К кораблям класса «Марс» у нее имелся свой счет, а принадлежность «Крашнарка» к флоту БГБ сулила ей еще большее удовольствие.
«Только не спеши, Хонор, – напоминала она себе. – Не торопись, а то все испортишь!»
– Коммандер Филипс, а раньше «Крашнарк» здесь бывал?
– Нет, мэм, – тут же ответила Филипс – Я прошерстила все файлы: корабль в систему не заходил. Гражданка капитан Пангборн и ее офицер связи к Церберу не летали. За весь экипаж не поручусь, но все, кто на вахте, прибывают сюда впервые.
– Превосходно, – пробормотала Хонор. – Быстро вы с этим разобрались, коммандер. Спасибо.
– Рада стараться, – искренне ответила Филипс.
Хонор улыбнулась ей и снова обратилась к Бенсон:
– Если они все новички, физиономия «коммандера Рагман» нам, пожалуй, не понадобится. Раз они все равно никого из здешнего персонала не знают, давайте вернем фантома Харкнесса обратно в компьютер и заменим живым человеком. Кто у нас мог бы притвориться хевом?
– Зачем притворяться, леди Хонор, если у вас есть я? – послышался чей-то тихий голос.
Харрингтон в удивлении обернулась.
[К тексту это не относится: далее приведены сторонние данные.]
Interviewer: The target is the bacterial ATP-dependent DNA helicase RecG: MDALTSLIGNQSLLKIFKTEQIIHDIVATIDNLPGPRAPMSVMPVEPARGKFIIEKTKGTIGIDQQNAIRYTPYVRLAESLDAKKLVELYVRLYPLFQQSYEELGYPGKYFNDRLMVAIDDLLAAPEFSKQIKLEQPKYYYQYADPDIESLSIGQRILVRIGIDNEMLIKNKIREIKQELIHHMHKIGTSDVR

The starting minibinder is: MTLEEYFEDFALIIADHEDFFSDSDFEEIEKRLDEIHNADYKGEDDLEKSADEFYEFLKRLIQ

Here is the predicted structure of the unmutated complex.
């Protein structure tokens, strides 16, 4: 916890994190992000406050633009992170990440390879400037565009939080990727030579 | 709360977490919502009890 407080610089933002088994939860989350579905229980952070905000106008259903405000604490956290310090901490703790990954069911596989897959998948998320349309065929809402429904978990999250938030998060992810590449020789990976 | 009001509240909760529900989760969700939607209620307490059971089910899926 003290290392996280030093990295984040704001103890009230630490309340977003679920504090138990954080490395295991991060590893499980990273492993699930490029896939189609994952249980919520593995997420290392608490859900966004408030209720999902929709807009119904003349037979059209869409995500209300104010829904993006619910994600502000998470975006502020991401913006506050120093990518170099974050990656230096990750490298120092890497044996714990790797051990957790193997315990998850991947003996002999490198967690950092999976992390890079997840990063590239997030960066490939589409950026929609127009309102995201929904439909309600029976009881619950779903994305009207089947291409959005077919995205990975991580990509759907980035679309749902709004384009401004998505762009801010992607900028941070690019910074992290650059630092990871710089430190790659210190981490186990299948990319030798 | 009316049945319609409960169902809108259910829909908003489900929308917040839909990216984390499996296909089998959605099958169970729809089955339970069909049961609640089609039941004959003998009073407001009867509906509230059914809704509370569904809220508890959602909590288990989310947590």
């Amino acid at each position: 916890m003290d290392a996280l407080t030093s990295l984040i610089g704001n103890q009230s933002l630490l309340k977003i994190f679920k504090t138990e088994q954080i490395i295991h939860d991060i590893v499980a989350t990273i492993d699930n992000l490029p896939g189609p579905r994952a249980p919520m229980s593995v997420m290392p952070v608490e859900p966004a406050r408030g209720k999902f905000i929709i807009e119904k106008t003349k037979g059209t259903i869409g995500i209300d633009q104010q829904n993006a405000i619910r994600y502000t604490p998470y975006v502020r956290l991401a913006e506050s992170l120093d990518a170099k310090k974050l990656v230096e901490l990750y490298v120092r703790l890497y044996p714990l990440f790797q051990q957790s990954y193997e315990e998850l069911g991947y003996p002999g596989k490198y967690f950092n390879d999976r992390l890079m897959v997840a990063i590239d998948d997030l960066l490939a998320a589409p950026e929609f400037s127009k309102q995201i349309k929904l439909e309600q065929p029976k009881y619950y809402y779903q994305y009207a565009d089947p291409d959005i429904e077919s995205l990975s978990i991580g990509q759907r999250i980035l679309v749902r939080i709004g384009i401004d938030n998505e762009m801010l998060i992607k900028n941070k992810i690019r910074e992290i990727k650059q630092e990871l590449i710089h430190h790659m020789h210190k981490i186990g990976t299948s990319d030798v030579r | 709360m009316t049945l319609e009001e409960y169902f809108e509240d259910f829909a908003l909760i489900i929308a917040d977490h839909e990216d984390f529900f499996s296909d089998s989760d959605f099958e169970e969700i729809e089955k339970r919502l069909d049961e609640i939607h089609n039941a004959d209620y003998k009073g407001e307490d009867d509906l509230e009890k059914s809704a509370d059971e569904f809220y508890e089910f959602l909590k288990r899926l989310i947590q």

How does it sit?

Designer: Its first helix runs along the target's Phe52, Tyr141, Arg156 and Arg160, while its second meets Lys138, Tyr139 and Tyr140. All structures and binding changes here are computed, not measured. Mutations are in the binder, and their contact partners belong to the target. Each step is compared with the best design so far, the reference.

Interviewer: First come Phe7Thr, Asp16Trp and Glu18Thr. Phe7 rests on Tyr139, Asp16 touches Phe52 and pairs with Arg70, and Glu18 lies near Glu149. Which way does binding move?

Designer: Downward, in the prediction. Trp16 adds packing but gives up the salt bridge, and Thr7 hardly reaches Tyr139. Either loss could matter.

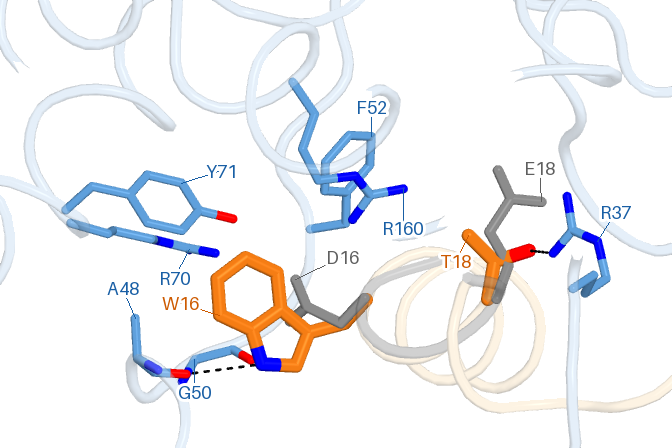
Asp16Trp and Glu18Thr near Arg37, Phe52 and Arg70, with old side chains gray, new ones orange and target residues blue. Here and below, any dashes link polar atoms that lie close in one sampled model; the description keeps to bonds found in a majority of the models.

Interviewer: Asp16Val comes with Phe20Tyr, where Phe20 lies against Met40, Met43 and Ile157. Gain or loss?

Кривовато улыбаясь, к ней шел Уорнер Кэслет, оторвавшийся, наконец, от стены, которую он все это время подпирал.
– Уверены, Уорнер? – спокойно спросила она еще тише, чувствуя, что все присутствующие напряглись, борясь с неистовым желанием обернуться и посмотреть на них с Кэслетом.
– Так точно, мэм, – ответил он, невозмутимо встретившись взглядом с ее единственным зрячим глазом.
Спокойствие его было во многом напускным, но говорил он с уверенностью, какой не проявлял, пожалуй, со времени прибытия на Аид.